The other 1/3 is spent with trash. Handling trash. Putting bags of it in other bags of it and attempting to differentiate the compost from the recycling from the trash. The fuckers who sit and waste in the cafe seem to be unaware of the posters above each receptacle that has cute little pictures of items that belong there. The aluminum cans make their home in the recycling, if empty. I spill a lot of garbage coffee on myself. I try to save plastic bags because they remind me of jellyfish in the sea. I take the trash out in a big rolling bath tub and put them in the dumpster down the street, out the back alley. Jordan told me one time he opened the back door and heard a shout of pain. He stuck his head out to he a man posted up in the sheltered doorway with a needle in his vein, and his arm dripping blood, and imagine he may have helped this man jam it in. Then we talked about addiction. Psychotic breaks. I have heard a few stories about psychotic breaks in the store. One a drunk employee mocked a slideshow memorial of the late-CEO from a year or two ago during the company banquet. Drinks and dancing occur during this event. The night maintenance team (my team) then has to clean up after but usually continues to drink, says Mat. Beer in one hand, broom in the other. But this girl is saying offensive things during the memorial, making fun of the pictures, and some other employees tell her to shut up. This turns her on to them. She gets in their face and is verbally aggressive. One man takes her drink away "I think you've had enough," and she loses it. Starts screaming at him. Calls him a motherfucker mixed in with inaccurate racial slurs and has to be detained and while being wrestled to the ground, resorts to biting people. Her co-workers astonished, the police come and she continues to fight, and some other employees leave the party sobbing for her sanity. The night maintenance crew of the time sat and watched and laughed and drank beers.

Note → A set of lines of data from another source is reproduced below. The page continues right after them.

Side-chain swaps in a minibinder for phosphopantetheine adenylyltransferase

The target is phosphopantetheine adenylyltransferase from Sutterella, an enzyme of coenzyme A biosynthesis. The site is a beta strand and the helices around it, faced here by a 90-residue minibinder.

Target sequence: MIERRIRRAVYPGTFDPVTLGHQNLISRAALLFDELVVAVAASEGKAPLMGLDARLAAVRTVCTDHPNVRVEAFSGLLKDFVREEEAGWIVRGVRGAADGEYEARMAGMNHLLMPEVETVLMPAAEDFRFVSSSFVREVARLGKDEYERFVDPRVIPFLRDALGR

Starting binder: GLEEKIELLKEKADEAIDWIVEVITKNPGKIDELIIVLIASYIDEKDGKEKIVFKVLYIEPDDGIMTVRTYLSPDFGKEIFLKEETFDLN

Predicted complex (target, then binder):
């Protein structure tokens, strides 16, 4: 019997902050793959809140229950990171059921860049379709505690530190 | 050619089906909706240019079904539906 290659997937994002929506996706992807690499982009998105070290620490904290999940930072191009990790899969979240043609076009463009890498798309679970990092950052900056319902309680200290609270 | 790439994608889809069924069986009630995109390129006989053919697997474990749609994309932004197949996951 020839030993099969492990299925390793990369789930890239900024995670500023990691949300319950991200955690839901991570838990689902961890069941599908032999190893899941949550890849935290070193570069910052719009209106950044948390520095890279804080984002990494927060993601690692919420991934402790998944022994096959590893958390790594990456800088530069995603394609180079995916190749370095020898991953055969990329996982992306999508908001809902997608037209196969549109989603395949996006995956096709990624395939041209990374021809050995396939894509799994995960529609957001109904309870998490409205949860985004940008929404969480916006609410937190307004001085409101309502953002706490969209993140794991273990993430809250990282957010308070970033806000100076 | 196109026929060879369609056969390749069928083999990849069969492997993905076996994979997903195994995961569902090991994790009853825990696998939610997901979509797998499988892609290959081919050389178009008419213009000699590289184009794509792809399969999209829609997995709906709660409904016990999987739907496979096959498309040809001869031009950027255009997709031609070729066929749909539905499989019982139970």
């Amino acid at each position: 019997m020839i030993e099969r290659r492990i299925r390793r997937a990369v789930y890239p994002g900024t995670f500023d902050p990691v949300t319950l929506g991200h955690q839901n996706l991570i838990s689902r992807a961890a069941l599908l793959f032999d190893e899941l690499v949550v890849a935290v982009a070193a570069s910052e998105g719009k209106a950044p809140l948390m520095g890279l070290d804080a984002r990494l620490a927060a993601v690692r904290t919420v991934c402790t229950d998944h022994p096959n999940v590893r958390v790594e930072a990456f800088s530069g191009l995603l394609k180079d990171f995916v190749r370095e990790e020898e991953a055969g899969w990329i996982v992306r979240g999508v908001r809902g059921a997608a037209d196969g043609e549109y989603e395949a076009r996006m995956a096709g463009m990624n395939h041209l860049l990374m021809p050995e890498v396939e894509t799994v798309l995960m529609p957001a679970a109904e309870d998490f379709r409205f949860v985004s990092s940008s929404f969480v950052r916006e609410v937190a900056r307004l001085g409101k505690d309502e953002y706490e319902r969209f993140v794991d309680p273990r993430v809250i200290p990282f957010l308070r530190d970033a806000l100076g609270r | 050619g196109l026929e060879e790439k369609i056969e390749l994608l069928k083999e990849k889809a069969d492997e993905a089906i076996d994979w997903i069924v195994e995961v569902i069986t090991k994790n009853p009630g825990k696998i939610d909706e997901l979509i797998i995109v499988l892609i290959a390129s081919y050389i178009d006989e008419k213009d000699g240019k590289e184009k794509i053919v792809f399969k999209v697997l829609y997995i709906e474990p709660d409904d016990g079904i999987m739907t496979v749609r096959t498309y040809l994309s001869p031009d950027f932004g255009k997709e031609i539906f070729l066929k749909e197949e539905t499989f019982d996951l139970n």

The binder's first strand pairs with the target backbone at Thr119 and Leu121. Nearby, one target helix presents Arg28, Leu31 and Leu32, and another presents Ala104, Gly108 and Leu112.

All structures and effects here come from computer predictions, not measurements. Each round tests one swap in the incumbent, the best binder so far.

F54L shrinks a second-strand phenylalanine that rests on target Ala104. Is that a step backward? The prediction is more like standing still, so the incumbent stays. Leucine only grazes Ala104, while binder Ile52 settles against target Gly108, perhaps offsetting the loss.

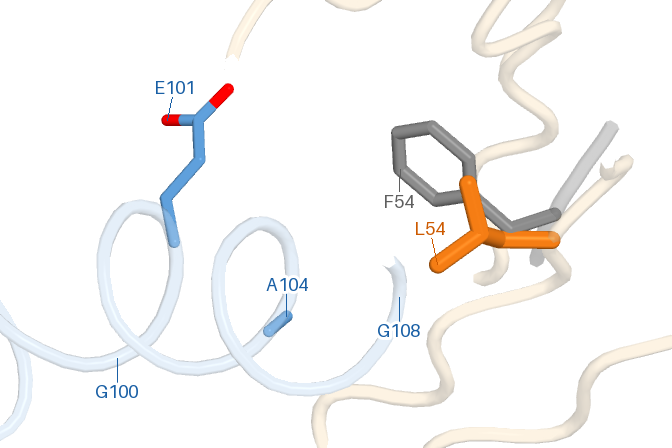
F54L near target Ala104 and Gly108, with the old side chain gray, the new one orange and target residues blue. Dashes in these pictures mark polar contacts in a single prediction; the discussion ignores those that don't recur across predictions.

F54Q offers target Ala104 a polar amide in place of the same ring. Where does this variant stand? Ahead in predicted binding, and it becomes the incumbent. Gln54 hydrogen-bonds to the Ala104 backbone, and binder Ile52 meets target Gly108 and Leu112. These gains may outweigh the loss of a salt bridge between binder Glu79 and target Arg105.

Other time happened a few days ago. A woman, the wife of a publisher who was giving a talk in the poetry section of the store, had, what I was told, a "psychotic break" and was screaming at her kids to help her make pyramids out of books all throughout the store. I'm not sure if she had a selection process for these pyramids but I know the children were too young to be able to reach above the second shelf.

Oh, tonight. I'll drive and deliver and hack the systems of sibling stores in Tacoma, Renton, Bellevue, and Downtown. and listen to french music, the sound of existential silences, rain beating the windshield, radio talk shows, audiobooks from late nabokov, vocal lessons and meditate on the night driving blackness of a moonless sky.